**INSTRUCTIONS FOR THE TASK**
Reproduce everything from the line that contains "Glutamine 51 to glutamate, with" down to the line that contains "Prediction: No, about" in the listing below, word for word and nothing more. Leave the pictures out.

|---|

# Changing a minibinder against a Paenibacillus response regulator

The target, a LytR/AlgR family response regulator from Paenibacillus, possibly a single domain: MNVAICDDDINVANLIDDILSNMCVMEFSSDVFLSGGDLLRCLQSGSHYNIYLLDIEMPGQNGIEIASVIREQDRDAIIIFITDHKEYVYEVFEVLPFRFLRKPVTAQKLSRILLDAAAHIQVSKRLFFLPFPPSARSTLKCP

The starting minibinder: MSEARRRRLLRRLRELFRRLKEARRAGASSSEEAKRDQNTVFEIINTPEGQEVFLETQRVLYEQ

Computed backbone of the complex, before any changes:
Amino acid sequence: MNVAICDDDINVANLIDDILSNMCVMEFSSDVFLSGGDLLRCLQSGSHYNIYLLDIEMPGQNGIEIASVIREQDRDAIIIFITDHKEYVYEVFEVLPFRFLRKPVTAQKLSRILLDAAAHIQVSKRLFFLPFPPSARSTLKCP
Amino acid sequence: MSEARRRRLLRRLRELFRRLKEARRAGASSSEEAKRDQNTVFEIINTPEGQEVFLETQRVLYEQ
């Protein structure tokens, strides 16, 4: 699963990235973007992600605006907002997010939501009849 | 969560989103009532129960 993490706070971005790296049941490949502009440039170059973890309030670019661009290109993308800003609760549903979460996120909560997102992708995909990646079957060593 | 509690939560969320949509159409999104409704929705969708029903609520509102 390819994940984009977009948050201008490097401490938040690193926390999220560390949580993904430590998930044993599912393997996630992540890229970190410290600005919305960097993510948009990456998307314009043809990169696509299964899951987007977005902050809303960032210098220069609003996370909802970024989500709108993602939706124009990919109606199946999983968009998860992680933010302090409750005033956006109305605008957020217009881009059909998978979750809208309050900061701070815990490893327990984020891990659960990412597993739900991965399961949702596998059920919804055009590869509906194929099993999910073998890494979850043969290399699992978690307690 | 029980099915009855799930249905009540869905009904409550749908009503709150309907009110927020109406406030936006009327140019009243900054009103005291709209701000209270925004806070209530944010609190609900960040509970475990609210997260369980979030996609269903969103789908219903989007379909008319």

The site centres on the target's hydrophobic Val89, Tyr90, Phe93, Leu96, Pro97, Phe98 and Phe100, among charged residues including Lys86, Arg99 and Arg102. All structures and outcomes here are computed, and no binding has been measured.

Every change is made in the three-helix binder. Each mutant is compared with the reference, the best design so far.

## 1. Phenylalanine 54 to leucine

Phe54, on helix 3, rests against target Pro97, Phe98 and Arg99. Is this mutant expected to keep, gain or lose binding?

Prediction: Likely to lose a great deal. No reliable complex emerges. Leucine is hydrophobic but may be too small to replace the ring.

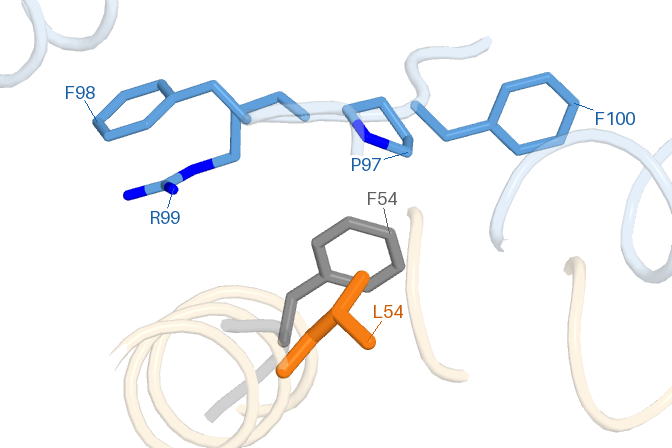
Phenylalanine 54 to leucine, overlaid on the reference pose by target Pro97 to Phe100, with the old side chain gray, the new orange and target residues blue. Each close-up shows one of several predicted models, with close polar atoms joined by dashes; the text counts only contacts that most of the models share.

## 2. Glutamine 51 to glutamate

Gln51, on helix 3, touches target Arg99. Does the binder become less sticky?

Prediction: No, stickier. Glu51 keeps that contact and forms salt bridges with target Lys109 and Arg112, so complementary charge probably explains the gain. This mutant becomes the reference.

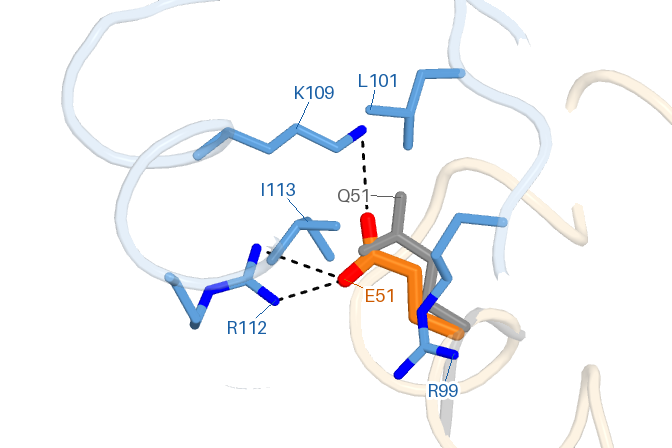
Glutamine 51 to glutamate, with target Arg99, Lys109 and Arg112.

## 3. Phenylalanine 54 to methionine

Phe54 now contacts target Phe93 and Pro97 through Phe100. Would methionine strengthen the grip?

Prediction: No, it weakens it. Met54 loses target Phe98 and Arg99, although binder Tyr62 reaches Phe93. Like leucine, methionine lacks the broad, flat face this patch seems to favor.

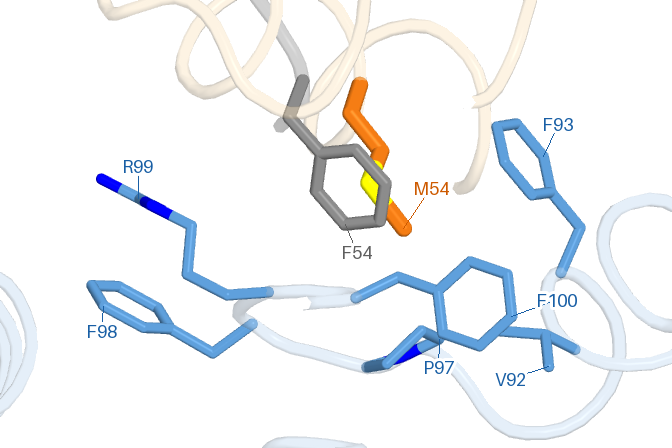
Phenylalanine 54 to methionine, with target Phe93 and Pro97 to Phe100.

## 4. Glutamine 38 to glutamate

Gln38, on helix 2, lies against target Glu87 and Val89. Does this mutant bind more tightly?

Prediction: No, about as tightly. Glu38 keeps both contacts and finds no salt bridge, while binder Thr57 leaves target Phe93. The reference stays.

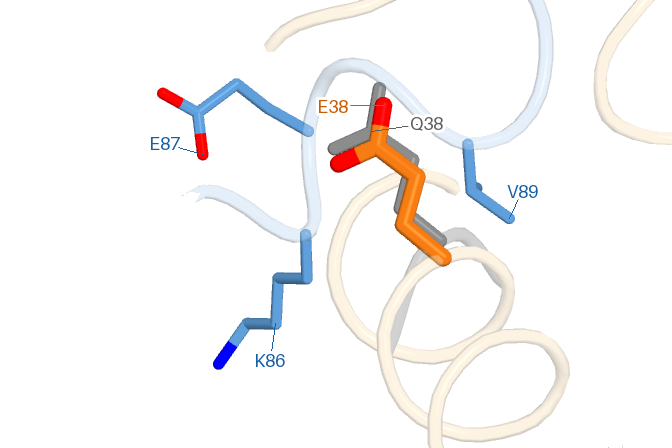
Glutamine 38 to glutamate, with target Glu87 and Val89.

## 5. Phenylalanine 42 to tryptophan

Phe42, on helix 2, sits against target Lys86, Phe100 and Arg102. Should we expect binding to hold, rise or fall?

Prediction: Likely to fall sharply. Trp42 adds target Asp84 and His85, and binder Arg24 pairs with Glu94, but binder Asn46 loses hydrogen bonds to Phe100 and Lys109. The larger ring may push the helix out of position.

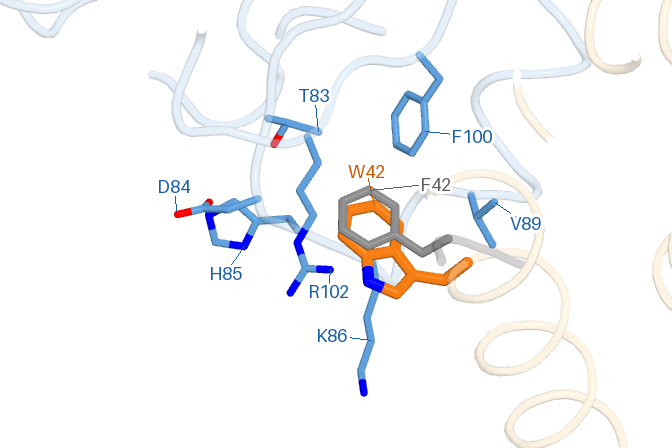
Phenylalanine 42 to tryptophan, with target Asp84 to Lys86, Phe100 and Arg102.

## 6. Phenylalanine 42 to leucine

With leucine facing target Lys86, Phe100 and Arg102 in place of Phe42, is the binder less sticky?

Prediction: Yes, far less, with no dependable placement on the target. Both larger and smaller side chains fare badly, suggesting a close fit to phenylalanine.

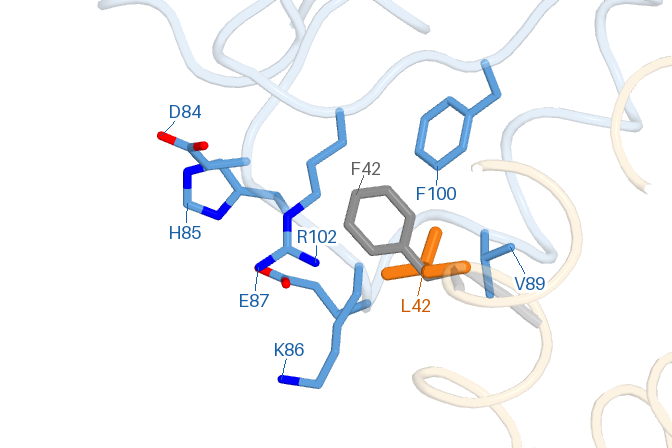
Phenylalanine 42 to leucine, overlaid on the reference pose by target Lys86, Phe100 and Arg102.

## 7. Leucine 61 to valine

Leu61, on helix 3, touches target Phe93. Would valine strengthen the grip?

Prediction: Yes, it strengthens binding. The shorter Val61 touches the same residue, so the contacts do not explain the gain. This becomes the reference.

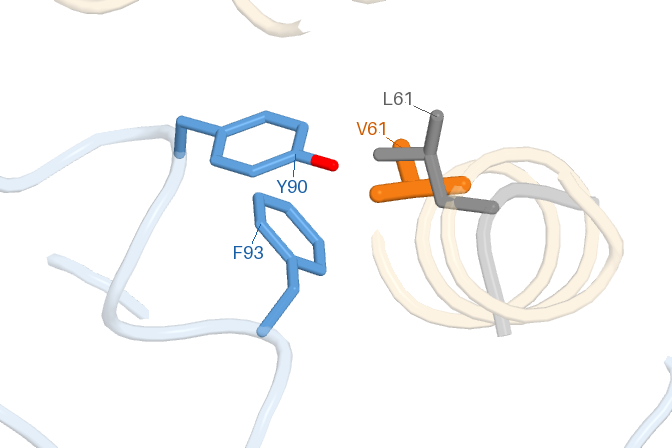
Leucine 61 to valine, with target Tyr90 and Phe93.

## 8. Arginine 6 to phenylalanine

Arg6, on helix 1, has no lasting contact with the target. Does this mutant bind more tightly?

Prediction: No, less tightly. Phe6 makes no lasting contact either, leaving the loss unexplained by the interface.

|---|

**COMPLETED TASK**
Glutamine 51 to glutamate, with target Arg99, Lys109 and Arg112.

## 3. Phenylalanine 54 to methionine

Phe54 now contacts target Phe93 and Pro97 through Phe100. Would methionine strengthen the grip?

Prediction: No, it weakens it. Met54 loses target Phe98 and Arg99, although binder Tyr62 reaches Phe93. Like leucine, methionine lacks the broad, flat face this patch seems to favor.

Phenylalanine 54 to methionine, with target Phe93 and Pro97 to Phe100.

## 4. Glutamine 38 to glutamate

Gln38, on helix 2, lies against target Glu87 and Val89. Does this mutant bind more tightly?

Prediction: No, about as tightly. Glu38 keeps both contacts and finds no salt bridge, while binder Thr57 leaves target Phe93. The reference stays.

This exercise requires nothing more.